Zdaniem Joanny Kluzik-Rostkowskiej Ministerstwo Zdrowia posunęło się zbyt rygorystycznie ograniczając asortyment szkolnych sklepików. Minister chwali się, że dzięki niej drożdżówki wrócą na listę rzeczy dozwolonych.

- Chciałabym, żeby można było dodawać w szkołach trochę więcej soli do ziemniaków. Zdajemy sobie sprawę z tego, że ws. „śmieciowego jedzenia” musimy pewne rzeczy poluzować - wyjaśniła w Kontrwywiadzie RMF FM.

- Kuratorzy mieli zebrać wszystkie życzenia od dyrektorów i zobaczymy, z czym do mnie przyjdą - mówi gość RMF FM.

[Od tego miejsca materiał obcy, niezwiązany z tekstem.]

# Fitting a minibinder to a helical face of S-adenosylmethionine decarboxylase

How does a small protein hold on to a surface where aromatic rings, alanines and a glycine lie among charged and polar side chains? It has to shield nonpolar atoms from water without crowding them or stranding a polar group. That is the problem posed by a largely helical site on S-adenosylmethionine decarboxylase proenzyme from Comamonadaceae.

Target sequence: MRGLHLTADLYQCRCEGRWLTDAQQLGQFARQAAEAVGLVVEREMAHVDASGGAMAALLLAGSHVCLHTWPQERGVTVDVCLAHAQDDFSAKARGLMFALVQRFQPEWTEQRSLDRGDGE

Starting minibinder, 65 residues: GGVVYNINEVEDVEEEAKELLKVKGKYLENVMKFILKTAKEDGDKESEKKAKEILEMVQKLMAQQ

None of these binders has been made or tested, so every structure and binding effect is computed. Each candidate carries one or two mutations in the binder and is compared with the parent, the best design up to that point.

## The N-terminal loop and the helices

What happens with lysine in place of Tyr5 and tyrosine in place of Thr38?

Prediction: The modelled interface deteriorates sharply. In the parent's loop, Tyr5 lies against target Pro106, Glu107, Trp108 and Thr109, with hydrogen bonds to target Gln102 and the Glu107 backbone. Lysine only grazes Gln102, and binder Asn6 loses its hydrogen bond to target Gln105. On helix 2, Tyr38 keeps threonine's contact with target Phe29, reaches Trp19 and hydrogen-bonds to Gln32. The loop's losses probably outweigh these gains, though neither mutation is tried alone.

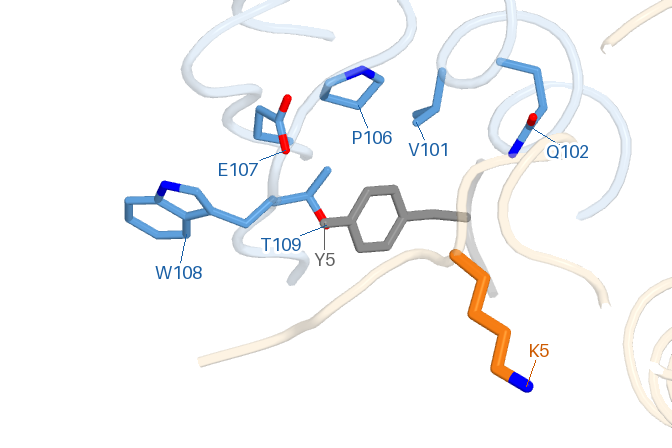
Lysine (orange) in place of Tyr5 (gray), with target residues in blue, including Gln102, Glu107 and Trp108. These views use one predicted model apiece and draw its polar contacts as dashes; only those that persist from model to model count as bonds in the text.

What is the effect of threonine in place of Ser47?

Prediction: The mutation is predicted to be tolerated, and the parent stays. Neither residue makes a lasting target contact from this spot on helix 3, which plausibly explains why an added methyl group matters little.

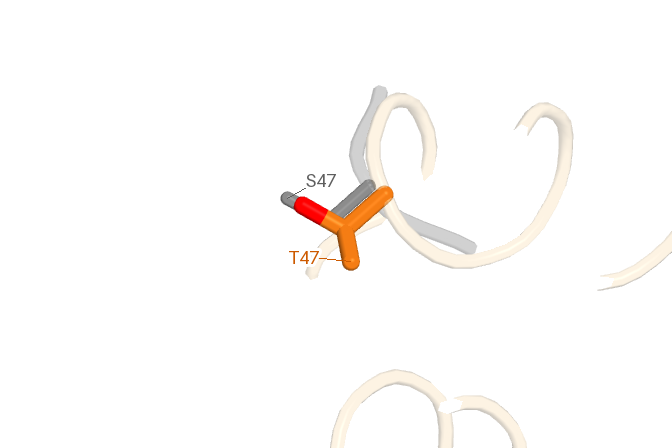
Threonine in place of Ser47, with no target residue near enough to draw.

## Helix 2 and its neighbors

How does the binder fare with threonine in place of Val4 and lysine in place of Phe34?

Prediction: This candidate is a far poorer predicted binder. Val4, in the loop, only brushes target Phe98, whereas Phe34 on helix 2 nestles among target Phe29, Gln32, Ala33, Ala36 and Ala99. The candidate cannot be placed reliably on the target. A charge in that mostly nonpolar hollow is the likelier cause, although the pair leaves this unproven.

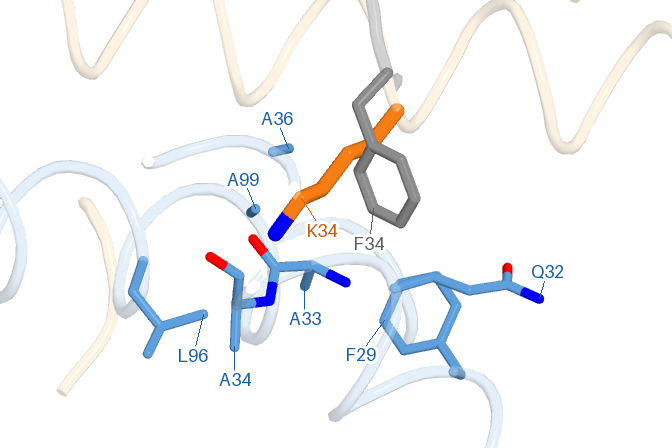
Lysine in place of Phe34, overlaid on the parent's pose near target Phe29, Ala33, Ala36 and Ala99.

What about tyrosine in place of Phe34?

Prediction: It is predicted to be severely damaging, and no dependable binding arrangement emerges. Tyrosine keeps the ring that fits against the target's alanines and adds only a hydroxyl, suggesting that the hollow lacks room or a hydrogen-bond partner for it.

Na pytanie o 6-latki w szkołach odpowiedziała:

- Odkryłam wczoraj w szufladach MEN, że PiS nie dość, że zapisał w swoim programie w 2005 roku, że 6-latki powinny iść do szkoły, to przygotował projekt zmiany ustawy. Chciałabym, żeby PiS się z tego wytłumaczył - mówi minister edukacji.

- Projekt ustawy, który miał pójść do konsultacji był gotowy w marcu 2006 roku. Zakładał: 6-latki do szkół i obowiązkowa edukacja 5-latków w przedszkolu - skomentowała minister.

Zaznaczyła, że Prawo i Sprawiedliwość było za 6-latkami w szkole „w sytuacji, w której szkoły były dużo gorzej przygotowane, niż są dzisiaj”.